If you do get approved it is important to note that pre-existing conditions are health conditions that existed before the start of a policy. They may limit coverage for a certain timeframe or they may be excluded from coverage. It is very important that you ask the right questions and know the plans before you make a change.
How can I get guaranteed-issue rights?
Specific situations in which have guaranteed-issue rights are described below. Some states may allow additional situations to qualify you for guaranteed-issue rights. Outside of your Medicare Supplement OEP, guaranteed-issue rights are often limited to only a few plans.
- Your Medicare Advantage plan leaves Medicare or stops giving care in your area, or you move out of the plan’s service area.
- Your employer group health plan, including retiree, COBRA, or union coverage is ending.
- You move out of the Medicare SELECT plan’s service area.
- Within 12 months of joining Medicare Advantage, you decide you want to switch to Original Medicare.
Keep in mind that this is not a full list of situations that could qualify you for a guaranteed issue.

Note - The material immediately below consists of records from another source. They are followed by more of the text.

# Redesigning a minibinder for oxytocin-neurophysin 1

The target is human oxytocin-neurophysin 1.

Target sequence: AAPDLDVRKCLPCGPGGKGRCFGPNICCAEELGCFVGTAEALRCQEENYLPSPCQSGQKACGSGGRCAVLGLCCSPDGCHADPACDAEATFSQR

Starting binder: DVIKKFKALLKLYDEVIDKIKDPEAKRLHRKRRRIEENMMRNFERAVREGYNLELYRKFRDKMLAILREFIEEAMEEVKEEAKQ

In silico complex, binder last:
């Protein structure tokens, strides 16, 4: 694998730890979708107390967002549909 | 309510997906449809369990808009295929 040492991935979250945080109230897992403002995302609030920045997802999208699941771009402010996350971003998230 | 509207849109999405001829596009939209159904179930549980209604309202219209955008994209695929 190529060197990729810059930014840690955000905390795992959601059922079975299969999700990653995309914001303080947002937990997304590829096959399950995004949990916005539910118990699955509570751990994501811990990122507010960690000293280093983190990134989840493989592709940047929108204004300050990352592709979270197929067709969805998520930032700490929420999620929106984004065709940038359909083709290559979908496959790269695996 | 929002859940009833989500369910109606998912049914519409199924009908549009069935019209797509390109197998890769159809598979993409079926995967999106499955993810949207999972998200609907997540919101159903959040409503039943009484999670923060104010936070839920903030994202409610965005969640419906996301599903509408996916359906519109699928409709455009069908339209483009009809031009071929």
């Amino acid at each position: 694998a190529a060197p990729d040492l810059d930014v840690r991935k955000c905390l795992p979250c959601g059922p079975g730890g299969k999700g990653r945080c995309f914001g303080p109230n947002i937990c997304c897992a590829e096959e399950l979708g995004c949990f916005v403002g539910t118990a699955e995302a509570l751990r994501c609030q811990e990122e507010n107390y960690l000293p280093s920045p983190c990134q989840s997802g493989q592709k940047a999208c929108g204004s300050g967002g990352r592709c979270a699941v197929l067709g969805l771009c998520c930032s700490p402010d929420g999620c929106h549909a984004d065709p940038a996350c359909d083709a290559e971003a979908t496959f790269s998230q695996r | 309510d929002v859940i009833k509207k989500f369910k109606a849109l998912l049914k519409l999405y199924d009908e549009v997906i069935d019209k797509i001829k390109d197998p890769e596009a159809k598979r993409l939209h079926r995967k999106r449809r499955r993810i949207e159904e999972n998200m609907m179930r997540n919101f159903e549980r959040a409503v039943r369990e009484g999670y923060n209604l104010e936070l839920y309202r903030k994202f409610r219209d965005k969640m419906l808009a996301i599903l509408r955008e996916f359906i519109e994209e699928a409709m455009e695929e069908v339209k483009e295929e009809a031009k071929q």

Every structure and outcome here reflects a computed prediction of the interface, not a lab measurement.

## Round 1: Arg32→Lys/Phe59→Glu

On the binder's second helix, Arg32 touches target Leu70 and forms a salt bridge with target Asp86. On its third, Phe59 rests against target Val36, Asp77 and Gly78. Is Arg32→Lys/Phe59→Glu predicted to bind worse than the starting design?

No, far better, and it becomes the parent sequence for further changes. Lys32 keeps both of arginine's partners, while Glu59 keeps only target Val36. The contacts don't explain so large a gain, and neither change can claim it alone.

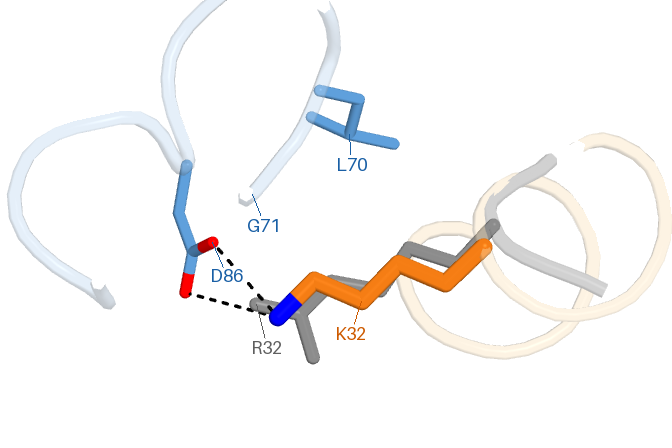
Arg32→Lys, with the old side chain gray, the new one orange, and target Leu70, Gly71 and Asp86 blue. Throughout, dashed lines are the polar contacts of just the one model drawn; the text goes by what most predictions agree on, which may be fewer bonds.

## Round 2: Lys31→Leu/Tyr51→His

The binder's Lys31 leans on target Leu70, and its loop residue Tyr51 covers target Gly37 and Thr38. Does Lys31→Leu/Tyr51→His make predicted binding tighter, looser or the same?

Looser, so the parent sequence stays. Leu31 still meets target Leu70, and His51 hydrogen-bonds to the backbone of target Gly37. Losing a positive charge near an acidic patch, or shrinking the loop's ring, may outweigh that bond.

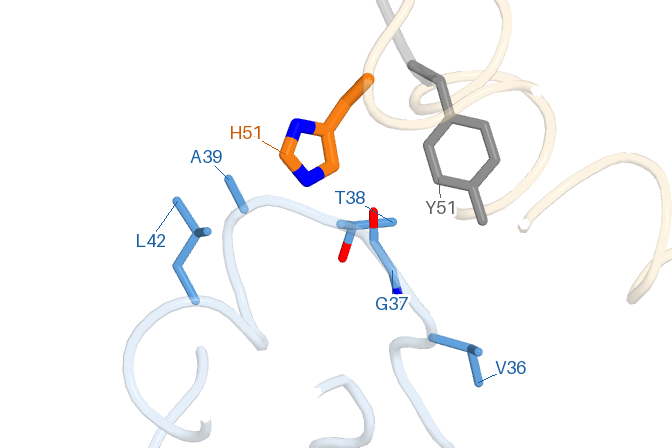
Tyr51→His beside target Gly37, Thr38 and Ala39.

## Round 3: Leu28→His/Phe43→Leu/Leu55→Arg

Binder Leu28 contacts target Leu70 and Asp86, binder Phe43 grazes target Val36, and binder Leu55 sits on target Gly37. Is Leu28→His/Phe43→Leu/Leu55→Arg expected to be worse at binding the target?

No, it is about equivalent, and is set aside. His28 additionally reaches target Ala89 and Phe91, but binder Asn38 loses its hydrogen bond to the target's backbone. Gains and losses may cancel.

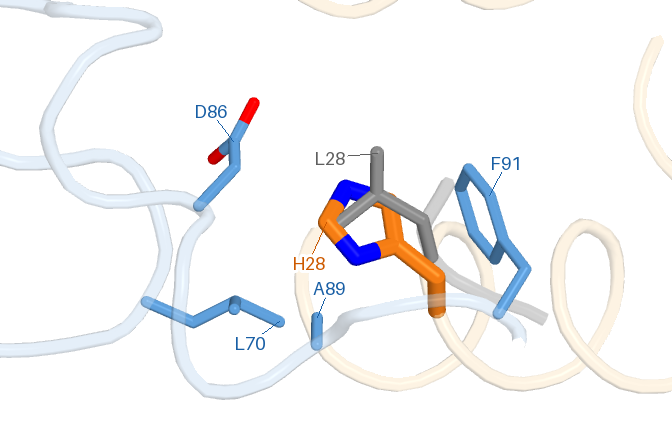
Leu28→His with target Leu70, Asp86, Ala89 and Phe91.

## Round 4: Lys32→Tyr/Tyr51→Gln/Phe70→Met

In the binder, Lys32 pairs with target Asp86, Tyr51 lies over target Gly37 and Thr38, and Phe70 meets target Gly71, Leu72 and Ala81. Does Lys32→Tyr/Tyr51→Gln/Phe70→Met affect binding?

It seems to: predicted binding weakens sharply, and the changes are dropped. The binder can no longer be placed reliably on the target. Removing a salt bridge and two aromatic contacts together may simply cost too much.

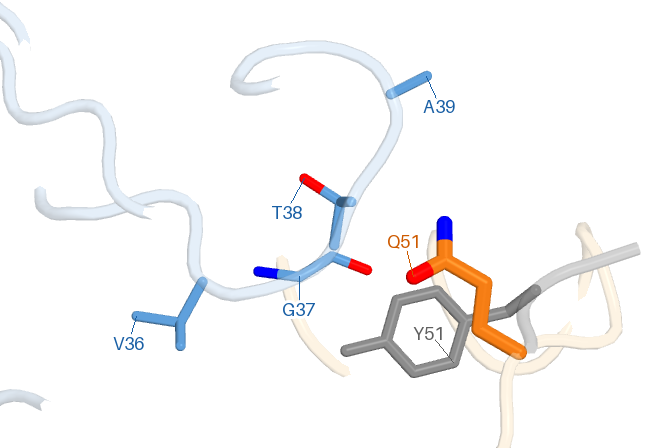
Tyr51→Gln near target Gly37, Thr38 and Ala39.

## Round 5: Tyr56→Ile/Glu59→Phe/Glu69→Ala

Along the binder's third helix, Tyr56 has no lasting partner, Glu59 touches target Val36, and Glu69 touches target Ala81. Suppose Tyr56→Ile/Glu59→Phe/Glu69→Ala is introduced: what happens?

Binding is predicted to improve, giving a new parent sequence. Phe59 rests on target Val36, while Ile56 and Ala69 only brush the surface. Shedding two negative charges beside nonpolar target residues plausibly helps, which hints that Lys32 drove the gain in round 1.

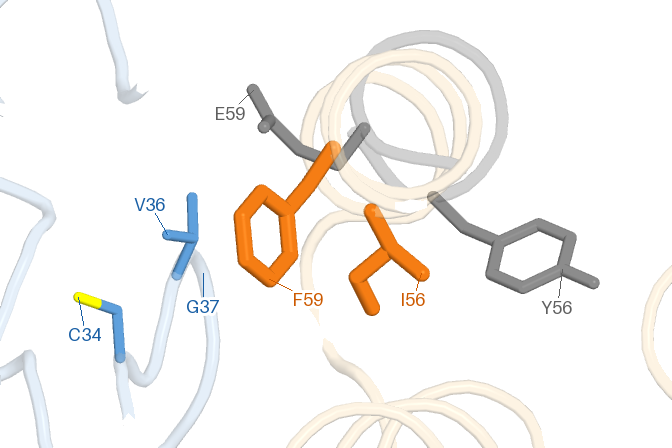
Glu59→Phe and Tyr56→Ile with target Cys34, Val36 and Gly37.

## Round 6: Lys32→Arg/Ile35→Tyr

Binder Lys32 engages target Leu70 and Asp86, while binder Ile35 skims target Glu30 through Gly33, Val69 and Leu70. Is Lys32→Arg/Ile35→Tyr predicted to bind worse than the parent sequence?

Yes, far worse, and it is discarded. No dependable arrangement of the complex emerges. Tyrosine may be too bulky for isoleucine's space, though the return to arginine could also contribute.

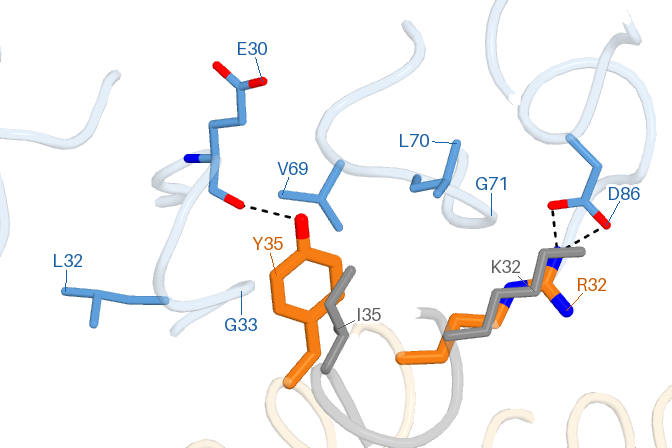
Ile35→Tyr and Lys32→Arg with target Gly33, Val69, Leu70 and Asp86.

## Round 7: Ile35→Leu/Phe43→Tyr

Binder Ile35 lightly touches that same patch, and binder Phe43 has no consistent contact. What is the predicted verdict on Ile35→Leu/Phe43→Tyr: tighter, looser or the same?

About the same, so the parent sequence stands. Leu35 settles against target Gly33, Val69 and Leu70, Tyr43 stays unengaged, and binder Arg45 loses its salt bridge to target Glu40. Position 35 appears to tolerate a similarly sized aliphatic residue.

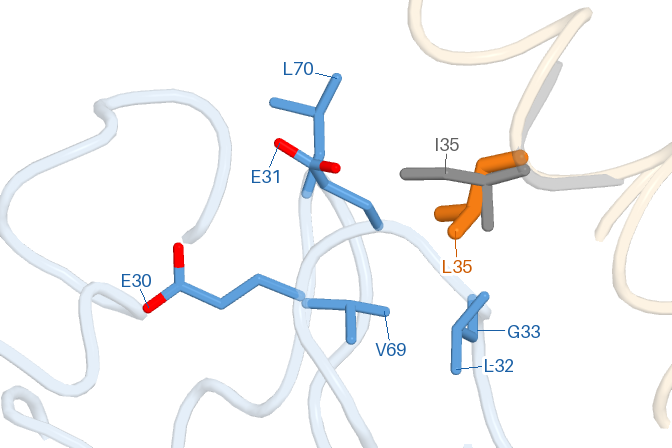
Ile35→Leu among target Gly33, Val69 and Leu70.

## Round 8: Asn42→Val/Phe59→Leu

Call me if you believe you have a situation which might give you these right’s 813-842-1421.
Also, keep in mind that in most situations you must buy your Medicare Supplement insurance plan within 63 calendar days of your previous coverage ending.
Remember these facts!
- A Medicare Supplement plan is also called a Medigap plan, it’s the same thing.
- A Medigap plan works with your Original Medicare.
- A Medigap plan is NOT an Advantage Plan (Part C)
- With a Medigap plan, you can go to ANY Doctor or Facility that accepts Medicare ANYWHERE in the US.
- You do NOT need a referral.
- You can switch plans at ANY time of the year (as long as you can get approved)
- Your Medical Bills are predictable.